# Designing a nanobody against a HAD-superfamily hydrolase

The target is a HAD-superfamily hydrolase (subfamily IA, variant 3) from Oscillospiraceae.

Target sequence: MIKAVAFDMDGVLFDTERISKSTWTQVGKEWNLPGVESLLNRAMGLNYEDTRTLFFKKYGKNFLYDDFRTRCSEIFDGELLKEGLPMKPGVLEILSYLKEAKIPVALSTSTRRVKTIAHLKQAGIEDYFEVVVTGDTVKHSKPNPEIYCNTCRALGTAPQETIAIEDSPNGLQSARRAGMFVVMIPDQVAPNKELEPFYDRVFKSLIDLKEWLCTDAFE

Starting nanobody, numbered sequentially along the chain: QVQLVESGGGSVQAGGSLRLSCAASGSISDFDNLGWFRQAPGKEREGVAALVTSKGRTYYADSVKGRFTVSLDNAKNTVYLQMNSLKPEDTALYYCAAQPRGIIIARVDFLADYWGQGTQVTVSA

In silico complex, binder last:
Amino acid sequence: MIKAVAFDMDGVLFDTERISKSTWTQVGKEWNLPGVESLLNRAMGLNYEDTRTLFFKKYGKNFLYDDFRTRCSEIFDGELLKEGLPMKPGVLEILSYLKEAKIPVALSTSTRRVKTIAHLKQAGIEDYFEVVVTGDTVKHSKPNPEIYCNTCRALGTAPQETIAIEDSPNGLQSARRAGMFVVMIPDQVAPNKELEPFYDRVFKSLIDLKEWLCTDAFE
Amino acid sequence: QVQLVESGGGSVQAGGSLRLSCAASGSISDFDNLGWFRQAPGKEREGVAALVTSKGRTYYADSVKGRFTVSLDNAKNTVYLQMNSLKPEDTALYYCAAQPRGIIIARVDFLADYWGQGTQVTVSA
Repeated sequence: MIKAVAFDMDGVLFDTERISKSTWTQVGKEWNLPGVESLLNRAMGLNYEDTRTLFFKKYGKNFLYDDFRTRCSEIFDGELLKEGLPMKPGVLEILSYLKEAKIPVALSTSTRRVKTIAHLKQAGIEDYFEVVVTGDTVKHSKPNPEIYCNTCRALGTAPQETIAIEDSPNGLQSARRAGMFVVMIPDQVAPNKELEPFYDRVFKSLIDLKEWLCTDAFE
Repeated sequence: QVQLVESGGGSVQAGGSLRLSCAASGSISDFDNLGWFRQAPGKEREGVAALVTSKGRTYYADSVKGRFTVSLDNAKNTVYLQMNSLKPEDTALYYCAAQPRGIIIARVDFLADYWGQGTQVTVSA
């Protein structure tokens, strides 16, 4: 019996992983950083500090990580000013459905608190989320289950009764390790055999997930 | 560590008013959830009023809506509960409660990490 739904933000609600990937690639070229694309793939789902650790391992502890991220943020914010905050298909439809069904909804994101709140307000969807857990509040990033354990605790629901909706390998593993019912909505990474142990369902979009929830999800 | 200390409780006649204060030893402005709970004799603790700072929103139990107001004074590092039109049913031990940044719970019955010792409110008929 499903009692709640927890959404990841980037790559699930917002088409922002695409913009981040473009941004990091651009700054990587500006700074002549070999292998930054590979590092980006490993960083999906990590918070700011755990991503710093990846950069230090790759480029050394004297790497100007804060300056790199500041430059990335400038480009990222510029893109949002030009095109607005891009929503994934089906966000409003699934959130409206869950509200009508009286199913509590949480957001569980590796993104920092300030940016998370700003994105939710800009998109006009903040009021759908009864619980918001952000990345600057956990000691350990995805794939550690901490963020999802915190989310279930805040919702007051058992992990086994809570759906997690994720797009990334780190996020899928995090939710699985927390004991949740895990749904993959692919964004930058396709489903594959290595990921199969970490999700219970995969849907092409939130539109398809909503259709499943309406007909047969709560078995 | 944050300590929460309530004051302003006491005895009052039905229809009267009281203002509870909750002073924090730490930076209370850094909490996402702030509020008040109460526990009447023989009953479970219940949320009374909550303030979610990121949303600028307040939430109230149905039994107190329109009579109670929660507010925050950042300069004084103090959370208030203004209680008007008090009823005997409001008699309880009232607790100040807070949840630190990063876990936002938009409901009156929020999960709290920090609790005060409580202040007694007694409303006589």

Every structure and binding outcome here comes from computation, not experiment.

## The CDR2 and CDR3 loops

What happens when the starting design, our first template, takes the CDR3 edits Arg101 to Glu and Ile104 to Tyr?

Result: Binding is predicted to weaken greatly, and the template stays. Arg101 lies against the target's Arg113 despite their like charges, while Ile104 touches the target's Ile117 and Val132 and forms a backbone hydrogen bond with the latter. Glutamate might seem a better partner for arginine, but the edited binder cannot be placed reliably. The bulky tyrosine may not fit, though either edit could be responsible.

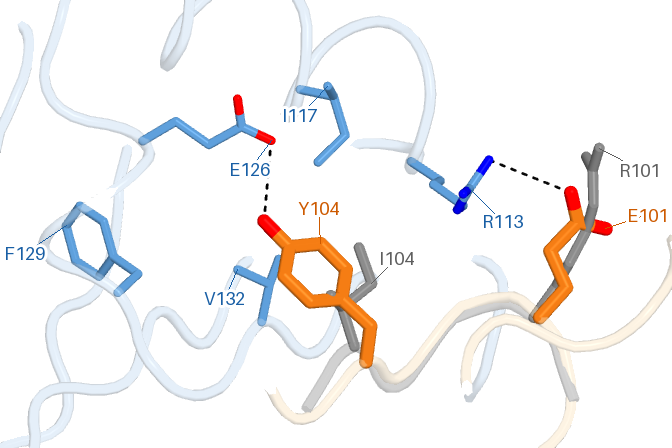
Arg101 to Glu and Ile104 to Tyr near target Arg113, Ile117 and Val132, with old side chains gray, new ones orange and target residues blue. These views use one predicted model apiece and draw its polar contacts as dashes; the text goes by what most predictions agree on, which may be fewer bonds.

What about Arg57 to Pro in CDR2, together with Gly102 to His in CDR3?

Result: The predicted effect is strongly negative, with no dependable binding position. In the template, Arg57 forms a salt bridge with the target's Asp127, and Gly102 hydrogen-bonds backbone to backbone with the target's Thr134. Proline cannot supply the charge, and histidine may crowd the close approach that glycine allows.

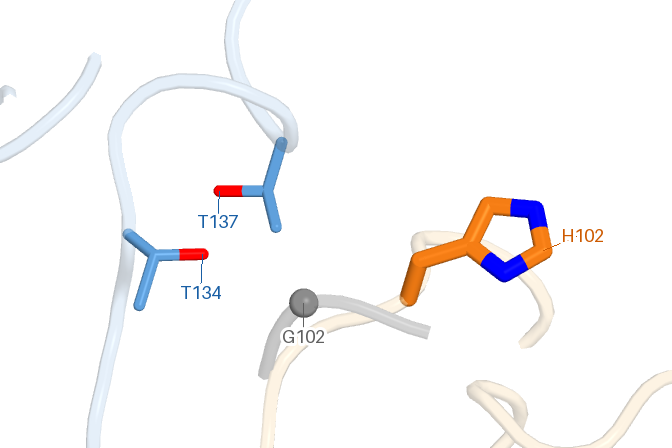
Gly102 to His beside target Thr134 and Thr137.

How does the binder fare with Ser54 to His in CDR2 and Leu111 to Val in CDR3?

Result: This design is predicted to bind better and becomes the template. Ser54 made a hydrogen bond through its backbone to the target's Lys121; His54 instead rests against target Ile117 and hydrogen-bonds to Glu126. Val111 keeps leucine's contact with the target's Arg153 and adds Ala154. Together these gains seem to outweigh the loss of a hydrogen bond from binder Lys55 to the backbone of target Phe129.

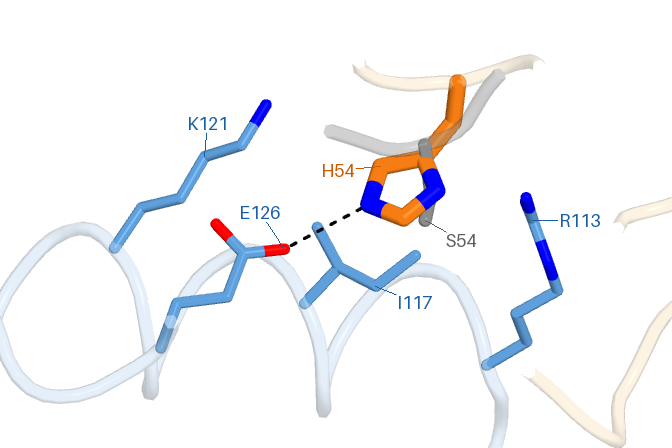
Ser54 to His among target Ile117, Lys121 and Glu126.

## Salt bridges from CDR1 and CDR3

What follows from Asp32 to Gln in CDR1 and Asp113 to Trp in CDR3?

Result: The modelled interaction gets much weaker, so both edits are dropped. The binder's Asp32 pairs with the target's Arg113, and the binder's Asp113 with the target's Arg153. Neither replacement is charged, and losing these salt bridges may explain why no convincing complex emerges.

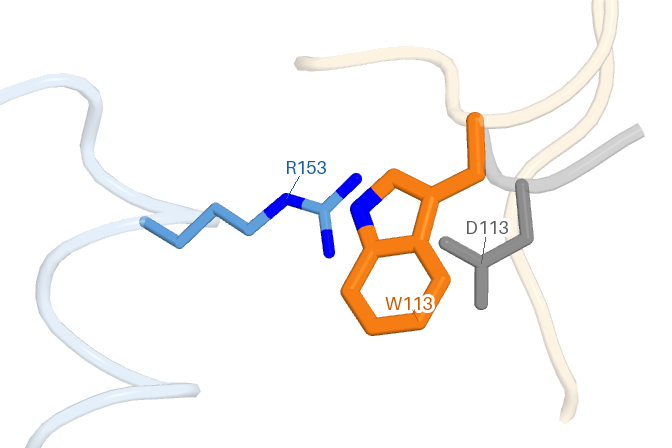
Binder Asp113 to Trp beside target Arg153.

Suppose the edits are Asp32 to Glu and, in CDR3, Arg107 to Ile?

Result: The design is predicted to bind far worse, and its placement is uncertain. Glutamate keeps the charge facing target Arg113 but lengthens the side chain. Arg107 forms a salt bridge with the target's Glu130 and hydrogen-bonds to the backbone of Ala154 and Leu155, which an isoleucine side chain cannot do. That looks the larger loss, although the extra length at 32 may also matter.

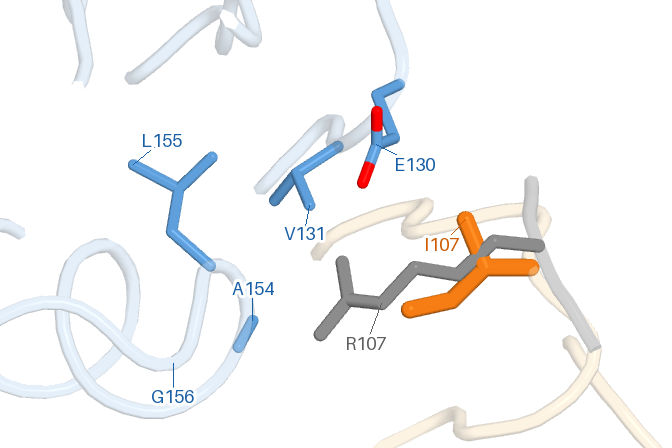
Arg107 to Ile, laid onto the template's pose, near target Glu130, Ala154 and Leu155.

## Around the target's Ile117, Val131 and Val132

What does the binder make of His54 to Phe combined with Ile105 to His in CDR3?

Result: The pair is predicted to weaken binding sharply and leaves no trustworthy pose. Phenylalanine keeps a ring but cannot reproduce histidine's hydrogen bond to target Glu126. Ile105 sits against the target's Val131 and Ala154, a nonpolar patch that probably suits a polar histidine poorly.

=======

Problem details :: Each line holding "acid" in the records should be copied out.

Answer section ::
Amino acid sequence: MIKAVAFDMDGVLFDTERISKSTWTQVGKEWNLPGVESLLNRAMGLNYEDTRTLFFKKYGKNFLYDDFRTRCSEIFDGELLKEGLPMKPGVLEILSYLKEAKIPVALSTSTRRVKTIAHLKQAGIEDYFEVVVTGDTVKHSKPNPEIYCNTCRALGTAPQETIAIEDSPNGLQSARRAGMFVVMIPDQVAPNKELEPFYDRVFKSLIDLKEWLCTDAFE
Amino acid sequence: QVQLVESGGGSVQAGGSLRLSCAASGSISDFDNLGWFRQAPGKEREGVAALVTSKGRTYYADSVKGRFTVSLDNAKNTVYLQMNSLKPEDTALYYCAAQPRGIIIARVDFLADYWGQGTQVTVSA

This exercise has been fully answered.